- [Work order]: Among the entries below, only the lines from the one with "With HC Y52F+A58L+V107I, the" through the one with "HC V107I near" are to be retyped, exactly and without pictures.

(Stored data)
-- Opening Marker --

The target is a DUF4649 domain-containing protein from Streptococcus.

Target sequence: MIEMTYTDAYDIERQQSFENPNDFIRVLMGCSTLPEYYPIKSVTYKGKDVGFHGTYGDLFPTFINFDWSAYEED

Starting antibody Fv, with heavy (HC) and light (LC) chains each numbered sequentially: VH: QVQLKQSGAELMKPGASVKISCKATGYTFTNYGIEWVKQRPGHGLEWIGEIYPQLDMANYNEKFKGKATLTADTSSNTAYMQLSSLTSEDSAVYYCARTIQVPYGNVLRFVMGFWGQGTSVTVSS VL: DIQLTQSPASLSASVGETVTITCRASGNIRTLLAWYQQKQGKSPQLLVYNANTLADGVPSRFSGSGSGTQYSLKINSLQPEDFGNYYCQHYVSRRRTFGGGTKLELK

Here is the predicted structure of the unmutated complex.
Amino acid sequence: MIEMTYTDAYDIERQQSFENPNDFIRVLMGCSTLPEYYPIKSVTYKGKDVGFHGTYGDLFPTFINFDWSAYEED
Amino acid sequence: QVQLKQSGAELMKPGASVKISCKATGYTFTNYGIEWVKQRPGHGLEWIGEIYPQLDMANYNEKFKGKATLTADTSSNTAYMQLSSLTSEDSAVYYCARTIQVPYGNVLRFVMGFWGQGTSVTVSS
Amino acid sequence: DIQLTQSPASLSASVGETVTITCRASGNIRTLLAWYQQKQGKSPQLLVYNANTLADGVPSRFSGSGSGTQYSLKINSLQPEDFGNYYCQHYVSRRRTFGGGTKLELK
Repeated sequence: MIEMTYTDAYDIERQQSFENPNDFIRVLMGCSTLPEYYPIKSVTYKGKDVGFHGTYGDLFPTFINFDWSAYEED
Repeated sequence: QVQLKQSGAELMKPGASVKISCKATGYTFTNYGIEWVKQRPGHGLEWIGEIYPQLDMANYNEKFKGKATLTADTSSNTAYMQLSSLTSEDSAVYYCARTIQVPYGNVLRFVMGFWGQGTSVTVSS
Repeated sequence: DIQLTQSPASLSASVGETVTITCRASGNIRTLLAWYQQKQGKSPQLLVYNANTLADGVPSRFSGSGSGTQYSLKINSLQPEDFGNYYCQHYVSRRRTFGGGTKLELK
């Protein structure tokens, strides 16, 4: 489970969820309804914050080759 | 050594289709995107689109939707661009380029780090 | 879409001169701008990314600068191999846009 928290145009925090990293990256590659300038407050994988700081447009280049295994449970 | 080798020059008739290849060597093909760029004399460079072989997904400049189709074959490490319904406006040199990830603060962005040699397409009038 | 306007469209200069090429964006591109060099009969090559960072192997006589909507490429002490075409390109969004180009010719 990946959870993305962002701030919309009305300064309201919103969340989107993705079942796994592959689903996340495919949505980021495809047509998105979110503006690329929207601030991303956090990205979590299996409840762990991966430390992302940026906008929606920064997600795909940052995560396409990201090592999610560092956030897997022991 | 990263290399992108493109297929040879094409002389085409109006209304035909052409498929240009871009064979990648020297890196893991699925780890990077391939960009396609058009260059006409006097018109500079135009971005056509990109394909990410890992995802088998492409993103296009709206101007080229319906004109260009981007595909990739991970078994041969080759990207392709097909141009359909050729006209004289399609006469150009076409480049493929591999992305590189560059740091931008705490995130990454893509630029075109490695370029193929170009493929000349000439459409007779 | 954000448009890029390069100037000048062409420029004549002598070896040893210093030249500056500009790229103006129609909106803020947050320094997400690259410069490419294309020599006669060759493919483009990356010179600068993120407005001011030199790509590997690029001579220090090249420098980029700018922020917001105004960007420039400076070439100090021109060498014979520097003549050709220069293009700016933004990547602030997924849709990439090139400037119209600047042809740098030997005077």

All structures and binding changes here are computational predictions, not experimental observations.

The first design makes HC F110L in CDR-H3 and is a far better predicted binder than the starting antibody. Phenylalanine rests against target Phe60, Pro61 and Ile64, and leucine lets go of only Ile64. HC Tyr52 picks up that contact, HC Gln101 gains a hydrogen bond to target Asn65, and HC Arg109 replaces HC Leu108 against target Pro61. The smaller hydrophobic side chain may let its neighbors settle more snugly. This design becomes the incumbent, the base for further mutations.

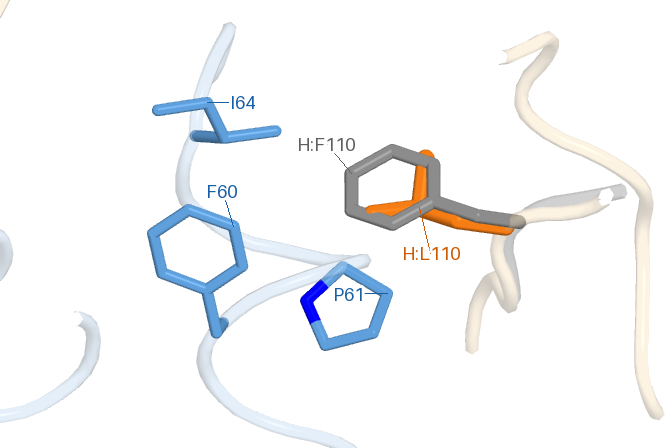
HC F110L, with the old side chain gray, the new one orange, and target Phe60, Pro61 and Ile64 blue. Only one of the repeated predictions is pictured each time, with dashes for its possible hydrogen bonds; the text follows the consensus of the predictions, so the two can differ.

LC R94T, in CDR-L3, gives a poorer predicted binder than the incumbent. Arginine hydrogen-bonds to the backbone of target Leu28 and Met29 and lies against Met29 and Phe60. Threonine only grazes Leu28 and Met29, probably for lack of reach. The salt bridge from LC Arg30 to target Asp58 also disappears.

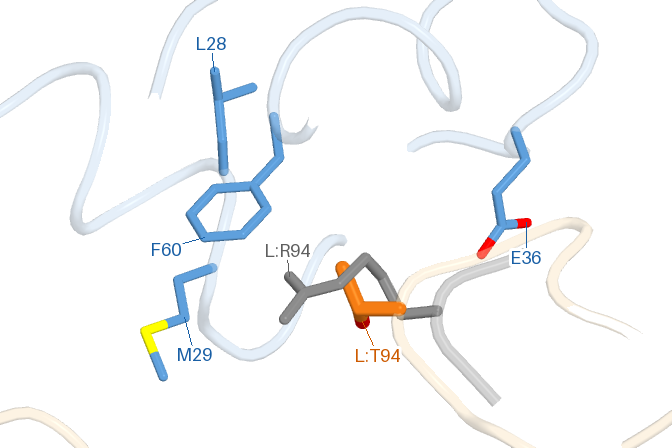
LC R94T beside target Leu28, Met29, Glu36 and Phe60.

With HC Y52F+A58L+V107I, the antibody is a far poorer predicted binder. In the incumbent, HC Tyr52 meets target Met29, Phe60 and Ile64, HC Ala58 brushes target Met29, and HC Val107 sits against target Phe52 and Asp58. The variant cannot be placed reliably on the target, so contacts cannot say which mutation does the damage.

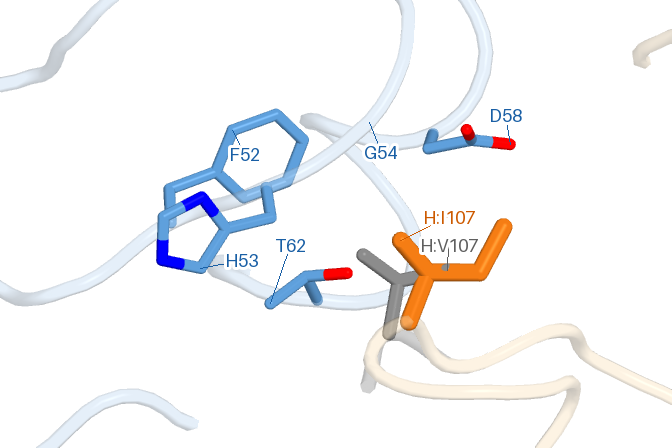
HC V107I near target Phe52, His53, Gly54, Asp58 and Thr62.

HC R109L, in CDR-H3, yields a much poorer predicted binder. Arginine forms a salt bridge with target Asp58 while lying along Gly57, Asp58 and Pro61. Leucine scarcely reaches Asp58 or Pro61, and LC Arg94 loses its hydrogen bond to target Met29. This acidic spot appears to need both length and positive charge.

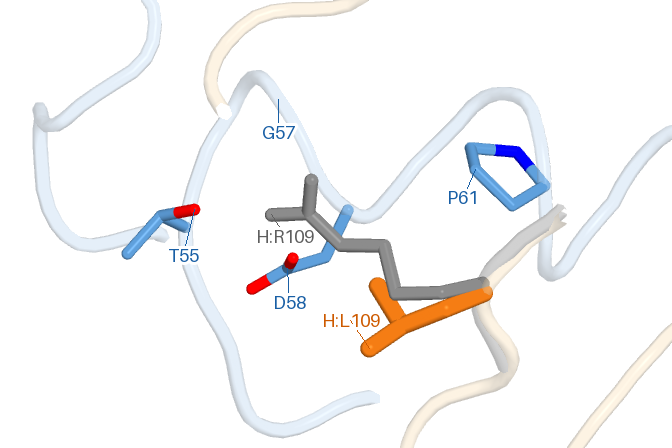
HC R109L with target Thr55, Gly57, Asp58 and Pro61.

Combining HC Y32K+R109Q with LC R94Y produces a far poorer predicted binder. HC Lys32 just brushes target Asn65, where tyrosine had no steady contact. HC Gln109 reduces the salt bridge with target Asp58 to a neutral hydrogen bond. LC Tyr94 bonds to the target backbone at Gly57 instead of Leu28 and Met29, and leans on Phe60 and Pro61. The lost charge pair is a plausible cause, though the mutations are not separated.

-- Closing Marker --

- [Answer for this exercise]:
With HC Y52F+A58L+V107I, the antibody is a far poorer predicted binder. In the incumbent, HC Tyr52 meets target Met29, Phe60 and Ile64, HC Ala58 brushes target Met29, and HC Val107 sits against target Phe52 and Asp58. The variant cannot be placed reliably on the target, so contacts cannot say which mutation does the damage.

HC V107I near target Phe52, His53, Gly54, Asp58 and Thr62.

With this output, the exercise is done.